» Assigned task
All lines of the entries with "outperforms" in them must be listed.

» Records for this task
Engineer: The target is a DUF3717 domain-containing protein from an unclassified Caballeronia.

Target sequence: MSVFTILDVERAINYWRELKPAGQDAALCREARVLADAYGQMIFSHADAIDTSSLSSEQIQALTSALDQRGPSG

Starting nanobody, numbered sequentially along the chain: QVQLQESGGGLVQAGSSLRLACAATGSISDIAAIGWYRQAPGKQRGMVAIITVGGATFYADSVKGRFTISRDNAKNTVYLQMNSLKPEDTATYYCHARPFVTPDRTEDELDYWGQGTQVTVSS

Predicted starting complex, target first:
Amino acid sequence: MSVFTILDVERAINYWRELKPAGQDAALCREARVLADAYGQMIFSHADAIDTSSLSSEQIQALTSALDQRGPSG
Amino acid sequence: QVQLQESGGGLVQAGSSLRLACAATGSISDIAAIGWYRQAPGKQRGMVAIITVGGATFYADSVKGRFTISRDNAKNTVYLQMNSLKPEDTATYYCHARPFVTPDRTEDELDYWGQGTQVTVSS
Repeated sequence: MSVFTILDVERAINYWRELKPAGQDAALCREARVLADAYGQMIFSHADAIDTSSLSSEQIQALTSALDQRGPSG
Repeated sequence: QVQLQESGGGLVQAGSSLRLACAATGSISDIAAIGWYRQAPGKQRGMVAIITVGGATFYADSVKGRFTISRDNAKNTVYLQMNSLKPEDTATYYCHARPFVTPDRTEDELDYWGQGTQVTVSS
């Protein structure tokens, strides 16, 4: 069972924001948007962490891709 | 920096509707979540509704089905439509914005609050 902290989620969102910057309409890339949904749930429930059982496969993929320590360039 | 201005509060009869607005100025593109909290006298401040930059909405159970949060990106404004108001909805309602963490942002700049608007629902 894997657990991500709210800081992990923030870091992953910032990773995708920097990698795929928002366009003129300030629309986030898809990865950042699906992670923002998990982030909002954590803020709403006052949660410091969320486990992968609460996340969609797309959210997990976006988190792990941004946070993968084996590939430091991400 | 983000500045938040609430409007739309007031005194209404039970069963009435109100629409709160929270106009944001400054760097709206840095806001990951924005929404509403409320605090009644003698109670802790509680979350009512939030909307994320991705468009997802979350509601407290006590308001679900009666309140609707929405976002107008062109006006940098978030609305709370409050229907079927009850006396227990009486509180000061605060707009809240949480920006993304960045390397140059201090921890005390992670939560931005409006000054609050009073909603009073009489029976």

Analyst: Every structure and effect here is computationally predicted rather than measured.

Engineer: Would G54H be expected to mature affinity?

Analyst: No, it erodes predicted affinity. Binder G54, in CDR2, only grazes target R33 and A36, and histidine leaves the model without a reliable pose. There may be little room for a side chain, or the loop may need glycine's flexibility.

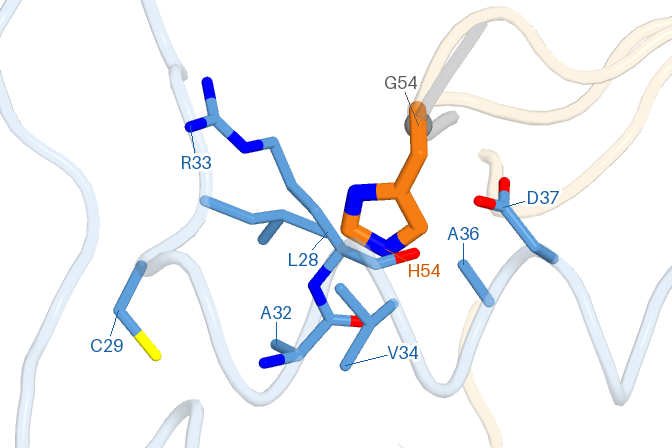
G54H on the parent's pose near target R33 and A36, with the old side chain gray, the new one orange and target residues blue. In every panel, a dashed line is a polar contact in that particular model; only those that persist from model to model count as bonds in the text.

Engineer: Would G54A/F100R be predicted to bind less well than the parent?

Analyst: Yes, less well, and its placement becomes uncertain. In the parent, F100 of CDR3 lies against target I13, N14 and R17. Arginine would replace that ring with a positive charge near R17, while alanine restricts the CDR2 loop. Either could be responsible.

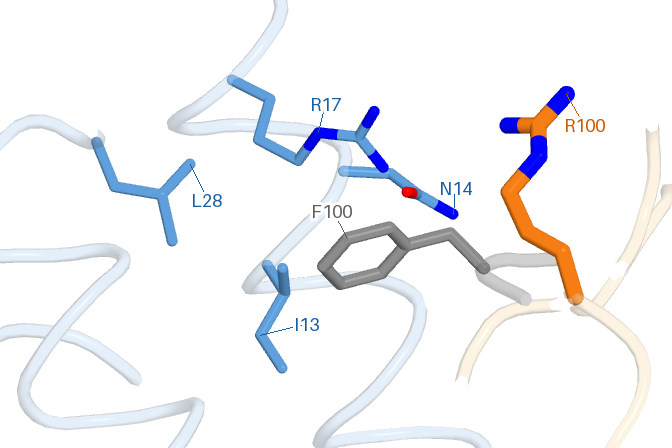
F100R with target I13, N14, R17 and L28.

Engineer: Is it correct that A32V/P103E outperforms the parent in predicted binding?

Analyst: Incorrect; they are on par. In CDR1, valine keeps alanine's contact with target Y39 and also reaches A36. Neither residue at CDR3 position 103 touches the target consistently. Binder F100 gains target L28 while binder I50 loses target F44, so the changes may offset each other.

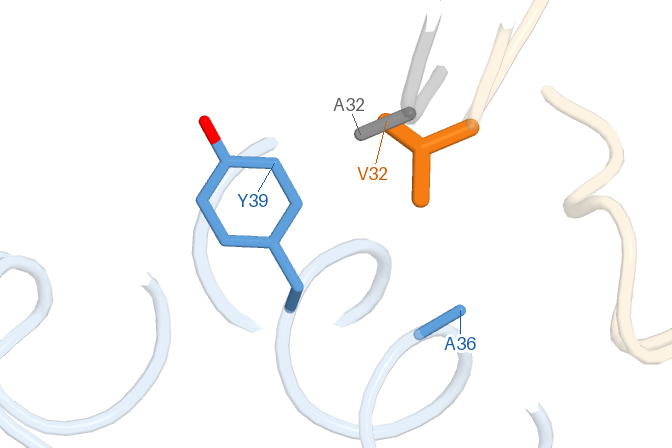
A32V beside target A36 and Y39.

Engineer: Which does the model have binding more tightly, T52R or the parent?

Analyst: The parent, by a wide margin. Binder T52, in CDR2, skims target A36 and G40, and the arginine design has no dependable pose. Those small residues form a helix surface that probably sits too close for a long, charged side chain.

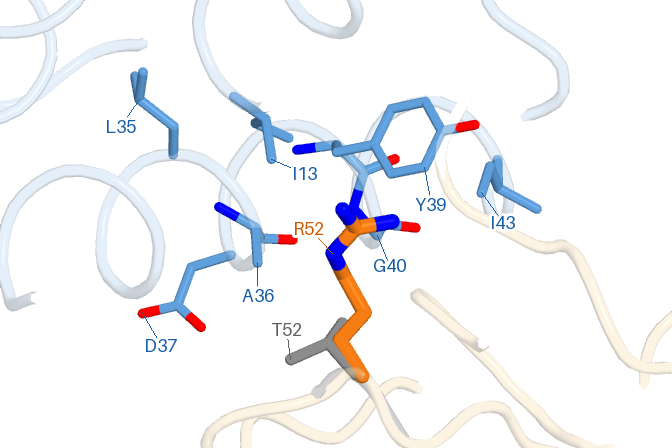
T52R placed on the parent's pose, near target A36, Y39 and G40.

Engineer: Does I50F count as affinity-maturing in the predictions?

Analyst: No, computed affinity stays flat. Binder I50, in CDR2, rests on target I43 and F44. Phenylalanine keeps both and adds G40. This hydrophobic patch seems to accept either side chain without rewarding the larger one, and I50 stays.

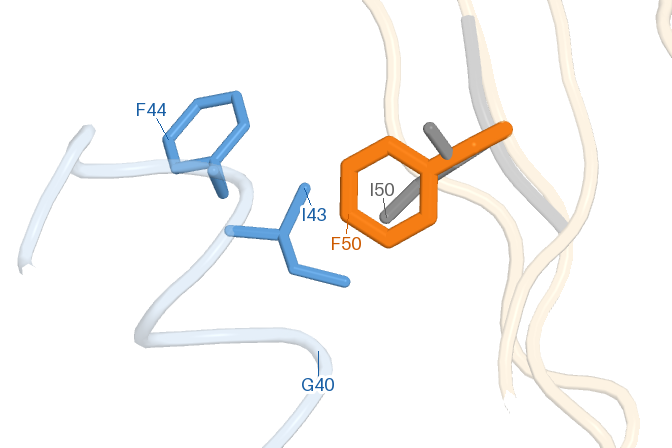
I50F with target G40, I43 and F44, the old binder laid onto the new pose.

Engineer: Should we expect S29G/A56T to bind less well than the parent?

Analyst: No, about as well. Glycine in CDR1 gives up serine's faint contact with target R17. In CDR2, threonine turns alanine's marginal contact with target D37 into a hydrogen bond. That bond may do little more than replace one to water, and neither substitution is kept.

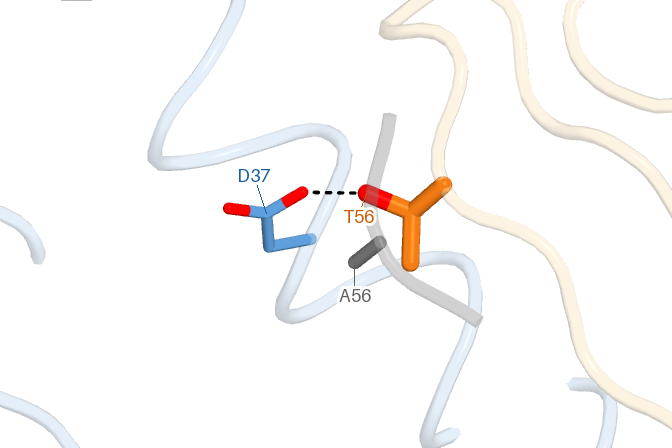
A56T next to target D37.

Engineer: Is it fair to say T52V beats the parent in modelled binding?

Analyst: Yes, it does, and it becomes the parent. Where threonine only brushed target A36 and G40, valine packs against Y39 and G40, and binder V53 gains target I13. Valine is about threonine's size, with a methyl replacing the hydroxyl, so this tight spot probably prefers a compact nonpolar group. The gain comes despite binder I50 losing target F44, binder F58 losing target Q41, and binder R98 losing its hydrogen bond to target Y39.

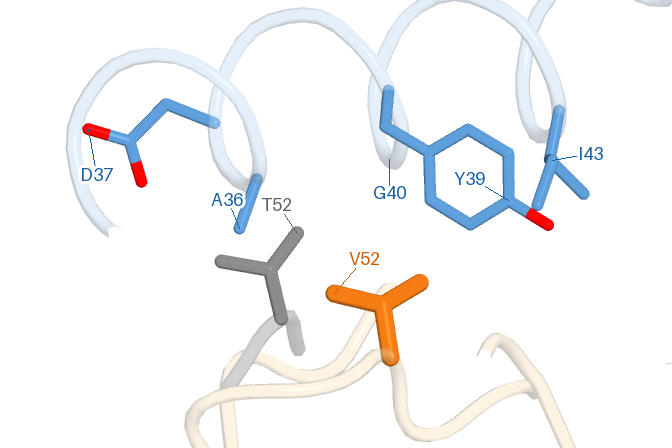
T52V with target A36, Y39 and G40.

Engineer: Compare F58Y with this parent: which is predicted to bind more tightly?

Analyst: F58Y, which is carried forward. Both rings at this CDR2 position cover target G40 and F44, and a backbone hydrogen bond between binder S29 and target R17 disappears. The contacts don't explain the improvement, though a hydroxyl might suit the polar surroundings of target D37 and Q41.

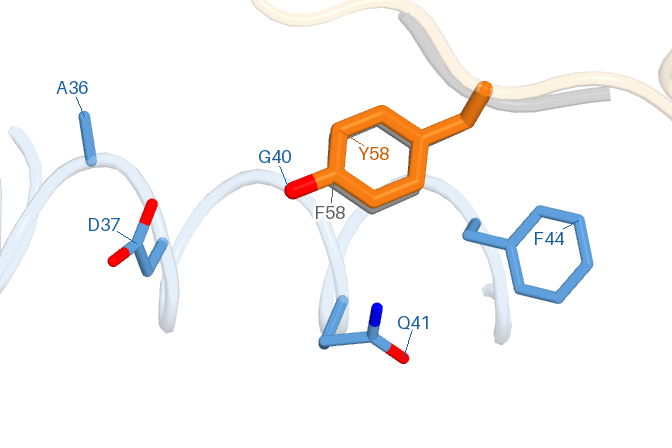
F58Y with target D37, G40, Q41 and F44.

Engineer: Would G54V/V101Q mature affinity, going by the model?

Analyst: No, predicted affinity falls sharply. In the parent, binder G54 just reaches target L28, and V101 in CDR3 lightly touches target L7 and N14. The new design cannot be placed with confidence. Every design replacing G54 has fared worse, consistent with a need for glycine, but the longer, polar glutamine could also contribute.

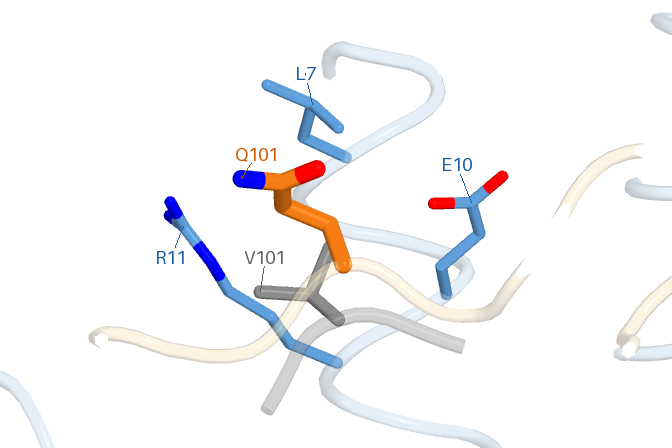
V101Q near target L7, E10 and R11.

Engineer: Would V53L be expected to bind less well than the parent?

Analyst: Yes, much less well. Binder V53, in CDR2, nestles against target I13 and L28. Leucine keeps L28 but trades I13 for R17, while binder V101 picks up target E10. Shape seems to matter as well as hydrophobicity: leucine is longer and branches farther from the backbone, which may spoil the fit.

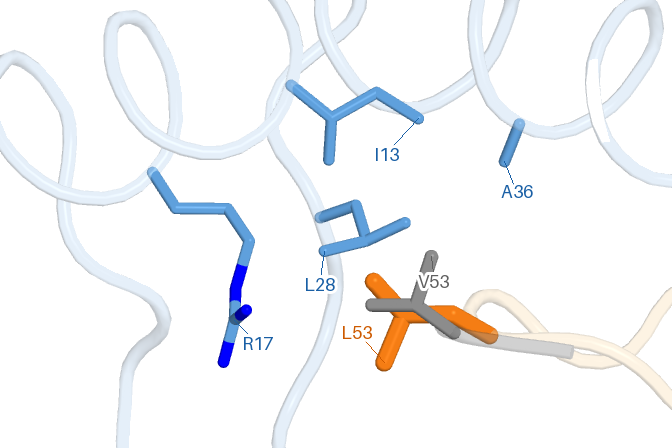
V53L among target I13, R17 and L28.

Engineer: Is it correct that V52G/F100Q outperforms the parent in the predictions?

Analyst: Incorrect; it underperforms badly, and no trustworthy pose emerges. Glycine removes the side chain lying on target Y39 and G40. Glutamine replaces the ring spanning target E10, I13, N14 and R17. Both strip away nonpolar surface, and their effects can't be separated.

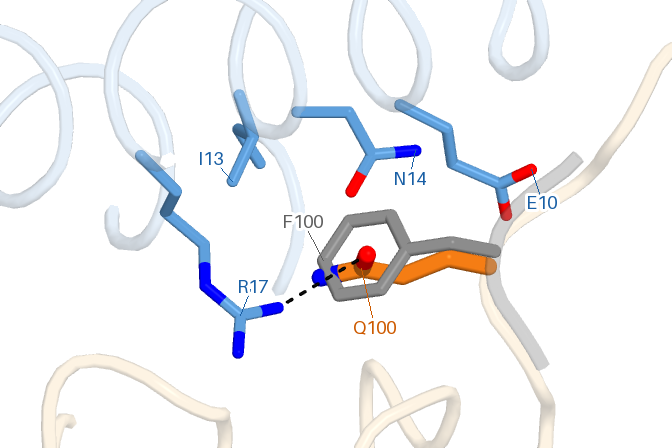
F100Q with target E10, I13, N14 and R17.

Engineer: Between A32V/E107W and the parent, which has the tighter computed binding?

» Solved problem
Engineer: Is it correct that A32V/P103E outperforms the parent in predicted binding?
Engineer: Is it correct that V52G/F100Q outperforms the parent in the predictions?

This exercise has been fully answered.